Correlation looks at how holdings move relative to each other: a correlation near 1 means they tend to rise and fall together. In this portfolio, the S&P 500 ETF and the global ACWI ETF are highlighted as almost perfectly correlated, which makes sense given their large overlap in US large‑cap stocks. When two big positions behave very similarly, they still add diversification in terms of breadth of companies but don’t significantly reduce portfolio‑level volatility. The value‑tilted ETFs likely have somewhat lower correlation to the main US and global baskets, providing part of the internal diversification. Overall, the portfolio benefits more from being globally broad than from owning assets that zig when others zag.

Risk vs. return

This chart shows the Efficient Frontier, calculated using your current assets with different allocation combinations. It highlights the best balance between risk and return based on historical data. "Efficient" portfolios maximize returns for a given risk or minimize risk for a given return. Portfolios below the curve are less efficient. This is informational and not a recommendation to buy or sell any assets.

Click on the colored dots to explore allocations.

The risk‑versus‑return chart, or efficient frontier, shows the best achievable return for each risk level using only these four ETFs in different weightings. The Sharpe ratio, which measures return per unit of risk above a risk‑free rate, is 1.45 for the current mix. An alternative “optimal” mix reaches a Sharpe of 2.02 with slightly higher return and modestly higher risk, while the minimum‑variance mix has lower risk and a Sharpe of 1.67. Because the current portfolio sits about 3.45 percentage points below the frontier at its risk level, it is not making the most efficient use of its holdings. In theory, reweighting these same ETFs could improve risk‑adjusted returns without changing the underlying components.

Ongoing product costs Info

  • iShares Edge MSCI EM Value Factor UCITS ETF USD (Acc) USD 0.40%
  • iShares Edge MSCI World Value Factor UCITS ETF USD (Acc) EUR 0.30%
  • SSgA SPDR ETFs Europe I Public Limited Company - SPDR MSCI ACWI UCITS ETF 0.45%
  • Weighted costs total (per year) 0.26%

The total ongoing cost of the portfolio, measured by the weighted Total Expense Ratio (TER), is about 0.26% per year.

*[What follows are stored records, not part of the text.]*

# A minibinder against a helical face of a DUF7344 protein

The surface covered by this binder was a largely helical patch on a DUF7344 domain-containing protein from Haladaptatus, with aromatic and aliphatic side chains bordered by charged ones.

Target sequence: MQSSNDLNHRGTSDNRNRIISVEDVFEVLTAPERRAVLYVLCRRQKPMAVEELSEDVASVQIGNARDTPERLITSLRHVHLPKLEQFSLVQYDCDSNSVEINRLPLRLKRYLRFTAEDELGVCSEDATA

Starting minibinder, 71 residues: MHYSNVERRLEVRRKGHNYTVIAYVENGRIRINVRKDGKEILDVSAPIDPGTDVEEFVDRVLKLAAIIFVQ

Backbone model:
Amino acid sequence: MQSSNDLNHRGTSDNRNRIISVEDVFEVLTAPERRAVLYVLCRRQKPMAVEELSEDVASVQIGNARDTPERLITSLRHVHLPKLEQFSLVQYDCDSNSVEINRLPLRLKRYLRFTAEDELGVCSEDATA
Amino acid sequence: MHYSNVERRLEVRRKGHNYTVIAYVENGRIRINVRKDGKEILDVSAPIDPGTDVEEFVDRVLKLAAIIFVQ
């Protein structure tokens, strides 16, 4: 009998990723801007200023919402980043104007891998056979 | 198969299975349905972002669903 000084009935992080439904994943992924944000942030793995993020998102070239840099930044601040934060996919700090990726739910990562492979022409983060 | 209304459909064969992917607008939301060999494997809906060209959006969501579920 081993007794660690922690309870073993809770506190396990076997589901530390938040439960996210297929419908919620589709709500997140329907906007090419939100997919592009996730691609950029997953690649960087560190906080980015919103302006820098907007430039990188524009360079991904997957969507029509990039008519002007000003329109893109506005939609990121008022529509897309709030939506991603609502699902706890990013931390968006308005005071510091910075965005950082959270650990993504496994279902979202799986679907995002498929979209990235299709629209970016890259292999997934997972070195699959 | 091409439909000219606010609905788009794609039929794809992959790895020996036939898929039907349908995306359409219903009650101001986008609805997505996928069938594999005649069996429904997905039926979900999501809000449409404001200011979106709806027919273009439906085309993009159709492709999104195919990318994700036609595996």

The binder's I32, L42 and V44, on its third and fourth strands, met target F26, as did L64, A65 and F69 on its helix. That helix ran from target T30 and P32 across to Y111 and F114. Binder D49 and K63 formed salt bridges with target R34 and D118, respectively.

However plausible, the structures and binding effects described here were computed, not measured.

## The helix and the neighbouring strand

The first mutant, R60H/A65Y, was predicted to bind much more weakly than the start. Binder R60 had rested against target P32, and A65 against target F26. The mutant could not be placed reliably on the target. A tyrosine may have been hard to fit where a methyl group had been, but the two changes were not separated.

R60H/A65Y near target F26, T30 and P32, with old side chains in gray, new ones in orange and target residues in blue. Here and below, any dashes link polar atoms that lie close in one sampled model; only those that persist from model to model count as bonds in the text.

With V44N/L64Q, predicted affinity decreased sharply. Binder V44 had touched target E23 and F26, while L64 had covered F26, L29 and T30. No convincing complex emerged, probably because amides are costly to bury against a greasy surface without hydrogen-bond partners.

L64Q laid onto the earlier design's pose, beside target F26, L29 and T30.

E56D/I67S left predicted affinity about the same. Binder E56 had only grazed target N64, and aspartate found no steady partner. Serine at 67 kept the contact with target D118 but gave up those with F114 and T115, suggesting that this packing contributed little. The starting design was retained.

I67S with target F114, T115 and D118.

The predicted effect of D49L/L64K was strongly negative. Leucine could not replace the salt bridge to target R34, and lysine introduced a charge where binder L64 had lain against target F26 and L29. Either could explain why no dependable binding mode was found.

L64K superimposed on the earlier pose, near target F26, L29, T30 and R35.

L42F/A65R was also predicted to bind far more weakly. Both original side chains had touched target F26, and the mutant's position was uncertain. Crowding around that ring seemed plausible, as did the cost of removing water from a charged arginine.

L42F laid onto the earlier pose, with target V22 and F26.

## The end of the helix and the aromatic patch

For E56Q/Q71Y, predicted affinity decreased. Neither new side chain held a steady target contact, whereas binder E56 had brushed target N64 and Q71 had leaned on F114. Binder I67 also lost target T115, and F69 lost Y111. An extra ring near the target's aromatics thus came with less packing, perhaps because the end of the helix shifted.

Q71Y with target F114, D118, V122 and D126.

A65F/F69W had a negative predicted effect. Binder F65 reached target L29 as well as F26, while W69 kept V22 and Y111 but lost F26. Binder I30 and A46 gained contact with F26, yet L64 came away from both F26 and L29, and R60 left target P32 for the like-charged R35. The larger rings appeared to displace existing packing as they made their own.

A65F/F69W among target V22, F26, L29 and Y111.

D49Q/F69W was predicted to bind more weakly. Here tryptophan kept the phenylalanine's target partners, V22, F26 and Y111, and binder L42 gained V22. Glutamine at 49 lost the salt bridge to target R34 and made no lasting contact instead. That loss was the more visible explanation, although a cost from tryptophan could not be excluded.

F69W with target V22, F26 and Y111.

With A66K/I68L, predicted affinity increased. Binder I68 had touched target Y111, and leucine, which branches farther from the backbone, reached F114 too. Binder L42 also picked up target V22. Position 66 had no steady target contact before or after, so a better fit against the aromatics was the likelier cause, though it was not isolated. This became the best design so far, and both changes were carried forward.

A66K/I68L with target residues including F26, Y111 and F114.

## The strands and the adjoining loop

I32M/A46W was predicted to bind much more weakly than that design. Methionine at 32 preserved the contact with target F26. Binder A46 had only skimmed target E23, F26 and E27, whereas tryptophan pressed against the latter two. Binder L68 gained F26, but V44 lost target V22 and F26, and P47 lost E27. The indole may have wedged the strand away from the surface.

Individual ETFs range from 0.30% to 0.45%, which is in line with many factor and global index products. TER is the annual fee charged by the fund, quietly deducted inside the ETF rather than as a separate bill. Over long horizons, lower fees help more of the portfolio’s gross return show up in your net performance. In this case, costs are impressively low given the global reach and factor tilts, providing a solid structural foundation. The fee level supports the idea that most returns will be driven by markets, not by ongoing charges.